Segment Start: Records supplied

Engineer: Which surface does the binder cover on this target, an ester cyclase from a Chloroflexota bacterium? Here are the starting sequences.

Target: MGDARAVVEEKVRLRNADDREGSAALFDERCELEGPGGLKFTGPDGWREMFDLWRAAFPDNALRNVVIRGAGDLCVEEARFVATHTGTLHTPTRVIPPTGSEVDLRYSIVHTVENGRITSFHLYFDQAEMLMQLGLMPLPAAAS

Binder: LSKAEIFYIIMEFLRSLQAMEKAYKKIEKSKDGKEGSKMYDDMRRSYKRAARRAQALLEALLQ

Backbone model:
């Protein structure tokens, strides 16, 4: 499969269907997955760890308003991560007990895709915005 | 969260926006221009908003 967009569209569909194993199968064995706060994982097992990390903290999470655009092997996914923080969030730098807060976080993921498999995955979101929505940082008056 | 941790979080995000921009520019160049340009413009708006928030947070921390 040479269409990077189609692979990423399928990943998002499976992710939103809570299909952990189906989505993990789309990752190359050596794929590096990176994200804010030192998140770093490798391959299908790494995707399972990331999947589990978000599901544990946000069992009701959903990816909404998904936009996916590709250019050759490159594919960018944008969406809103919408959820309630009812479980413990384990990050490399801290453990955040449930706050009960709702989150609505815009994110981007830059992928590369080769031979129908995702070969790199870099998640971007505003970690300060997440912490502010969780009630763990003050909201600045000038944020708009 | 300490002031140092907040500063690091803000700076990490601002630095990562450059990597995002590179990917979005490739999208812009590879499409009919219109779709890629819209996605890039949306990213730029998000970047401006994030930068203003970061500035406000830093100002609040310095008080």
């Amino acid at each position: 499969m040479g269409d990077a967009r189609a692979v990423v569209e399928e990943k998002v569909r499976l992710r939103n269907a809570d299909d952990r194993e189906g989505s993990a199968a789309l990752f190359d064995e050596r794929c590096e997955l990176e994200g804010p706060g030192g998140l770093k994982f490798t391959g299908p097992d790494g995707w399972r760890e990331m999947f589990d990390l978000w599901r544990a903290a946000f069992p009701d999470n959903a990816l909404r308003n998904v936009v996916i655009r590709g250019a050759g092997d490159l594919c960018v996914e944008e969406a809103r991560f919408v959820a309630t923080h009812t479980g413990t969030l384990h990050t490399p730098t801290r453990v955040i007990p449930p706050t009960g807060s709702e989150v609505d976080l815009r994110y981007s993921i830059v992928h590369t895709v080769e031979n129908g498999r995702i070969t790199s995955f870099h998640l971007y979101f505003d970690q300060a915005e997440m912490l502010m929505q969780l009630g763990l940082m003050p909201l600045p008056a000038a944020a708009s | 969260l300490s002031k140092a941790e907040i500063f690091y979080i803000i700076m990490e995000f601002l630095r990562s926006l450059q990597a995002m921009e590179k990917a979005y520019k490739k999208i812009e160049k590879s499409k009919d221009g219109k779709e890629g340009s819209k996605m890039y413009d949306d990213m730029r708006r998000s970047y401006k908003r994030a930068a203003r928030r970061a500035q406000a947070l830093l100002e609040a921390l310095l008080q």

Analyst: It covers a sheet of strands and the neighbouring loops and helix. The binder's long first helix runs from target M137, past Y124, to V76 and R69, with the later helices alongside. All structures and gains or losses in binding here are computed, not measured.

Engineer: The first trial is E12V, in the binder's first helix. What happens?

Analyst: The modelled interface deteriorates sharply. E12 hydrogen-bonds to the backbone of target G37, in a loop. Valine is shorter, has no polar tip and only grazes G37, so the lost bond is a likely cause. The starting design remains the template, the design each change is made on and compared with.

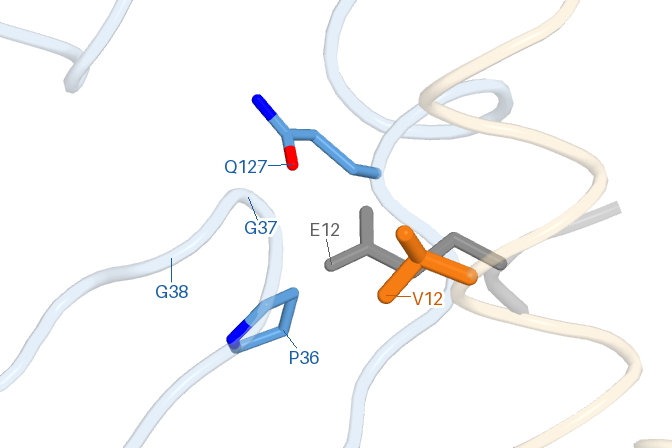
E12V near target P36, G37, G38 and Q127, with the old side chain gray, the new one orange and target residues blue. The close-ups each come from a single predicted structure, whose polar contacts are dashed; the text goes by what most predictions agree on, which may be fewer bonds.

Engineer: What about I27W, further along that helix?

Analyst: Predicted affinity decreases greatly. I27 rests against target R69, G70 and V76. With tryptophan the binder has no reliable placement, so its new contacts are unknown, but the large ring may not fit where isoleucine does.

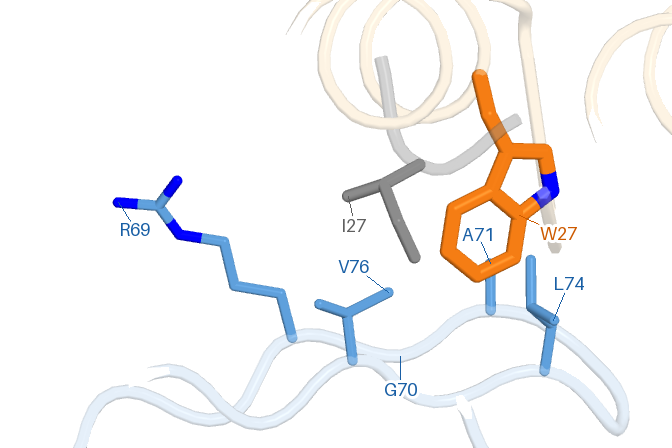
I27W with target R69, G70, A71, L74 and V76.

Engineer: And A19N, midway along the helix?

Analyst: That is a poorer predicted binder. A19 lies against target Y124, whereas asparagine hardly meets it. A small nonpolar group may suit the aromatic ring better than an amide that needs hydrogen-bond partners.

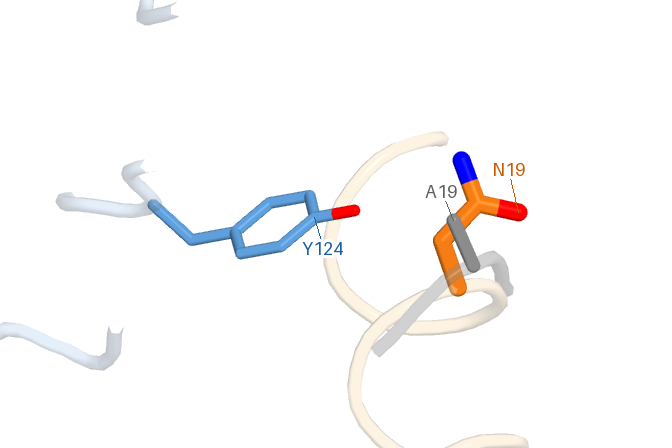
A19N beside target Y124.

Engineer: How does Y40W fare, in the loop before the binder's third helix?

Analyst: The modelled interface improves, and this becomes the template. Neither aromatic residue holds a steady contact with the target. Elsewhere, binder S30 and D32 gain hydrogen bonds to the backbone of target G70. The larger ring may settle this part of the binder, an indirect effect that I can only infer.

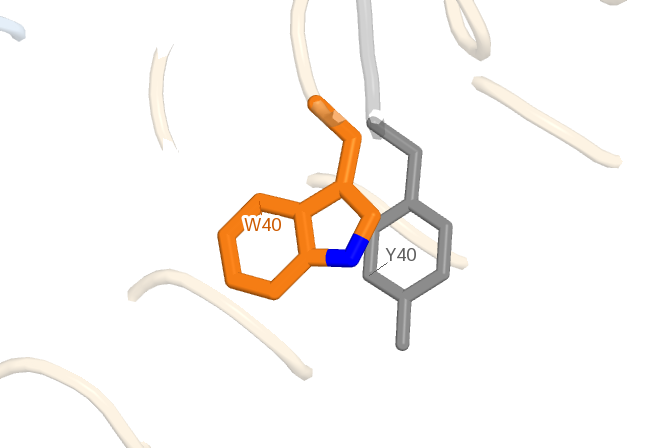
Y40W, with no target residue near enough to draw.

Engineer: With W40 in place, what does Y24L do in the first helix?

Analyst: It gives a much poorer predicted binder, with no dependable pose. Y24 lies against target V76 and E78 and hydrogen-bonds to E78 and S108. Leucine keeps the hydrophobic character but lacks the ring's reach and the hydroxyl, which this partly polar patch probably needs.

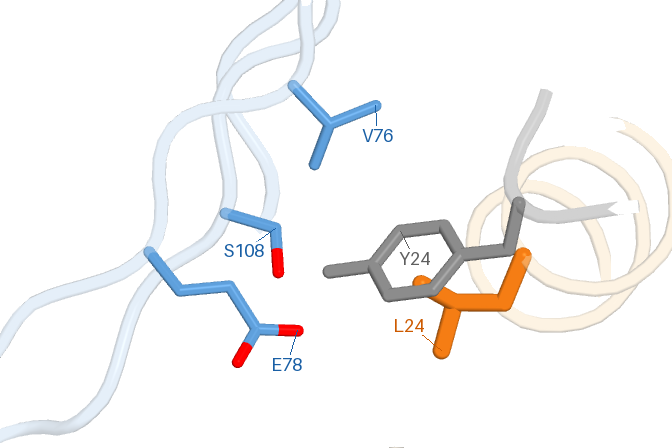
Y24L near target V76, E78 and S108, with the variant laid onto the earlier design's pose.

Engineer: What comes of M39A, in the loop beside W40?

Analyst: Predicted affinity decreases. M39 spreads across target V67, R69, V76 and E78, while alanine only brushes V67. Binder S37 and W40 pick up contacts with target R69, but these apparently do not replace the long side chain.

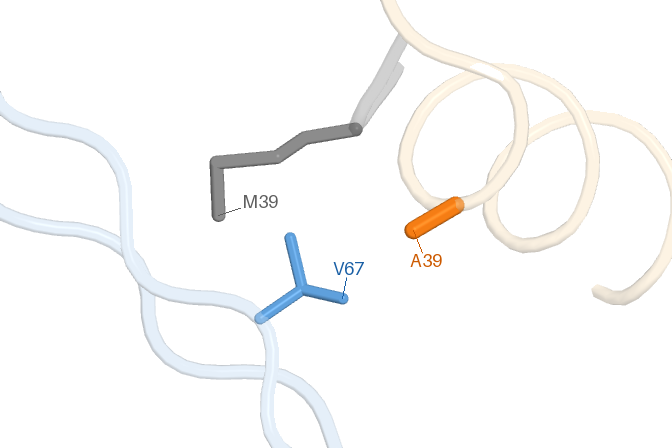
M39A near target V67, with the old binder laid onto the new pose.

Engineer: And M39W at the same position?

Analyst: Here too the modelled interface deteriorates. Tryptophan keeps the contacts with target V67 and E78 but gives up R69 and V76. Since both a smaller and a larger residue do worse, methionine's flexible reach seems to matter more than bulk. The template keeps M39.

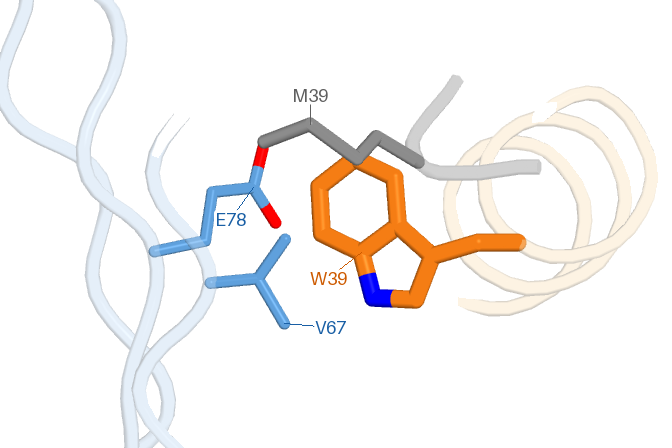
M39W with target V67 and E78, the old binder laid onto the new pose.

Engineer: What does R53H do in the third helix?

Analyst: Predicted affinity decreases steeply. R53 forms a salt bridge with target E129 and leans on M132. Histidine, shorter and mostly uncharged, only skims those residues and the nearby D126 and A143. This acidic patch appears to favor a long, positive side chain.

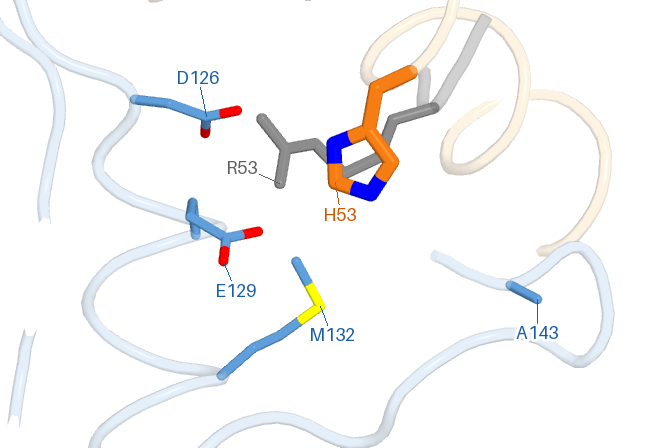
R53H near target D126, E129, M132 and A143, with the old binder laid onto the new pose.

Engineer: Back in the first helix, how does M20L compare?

Segment End: Records supplied

## Task directions:
Copy every line of the listing that includes the string "residues".

## Response:
E12V near target P36, G37, G38 and Q127, with the old side chain gray, the new one orange and target residues blue. The close-ups each come from a single predicted structure, whose polar contacts are dashed; the text goes by what most predictions agree on, which may be fewer bonds.
Analyst: Predicted affinity decreases steeply. R53 forms a salt bridge with target E129 and leans on M132. Histidine, shorter and mostly uncharged, only skims those residues and the nearby D126 and A143. This acidic patch appears to favor a long, positive side chain.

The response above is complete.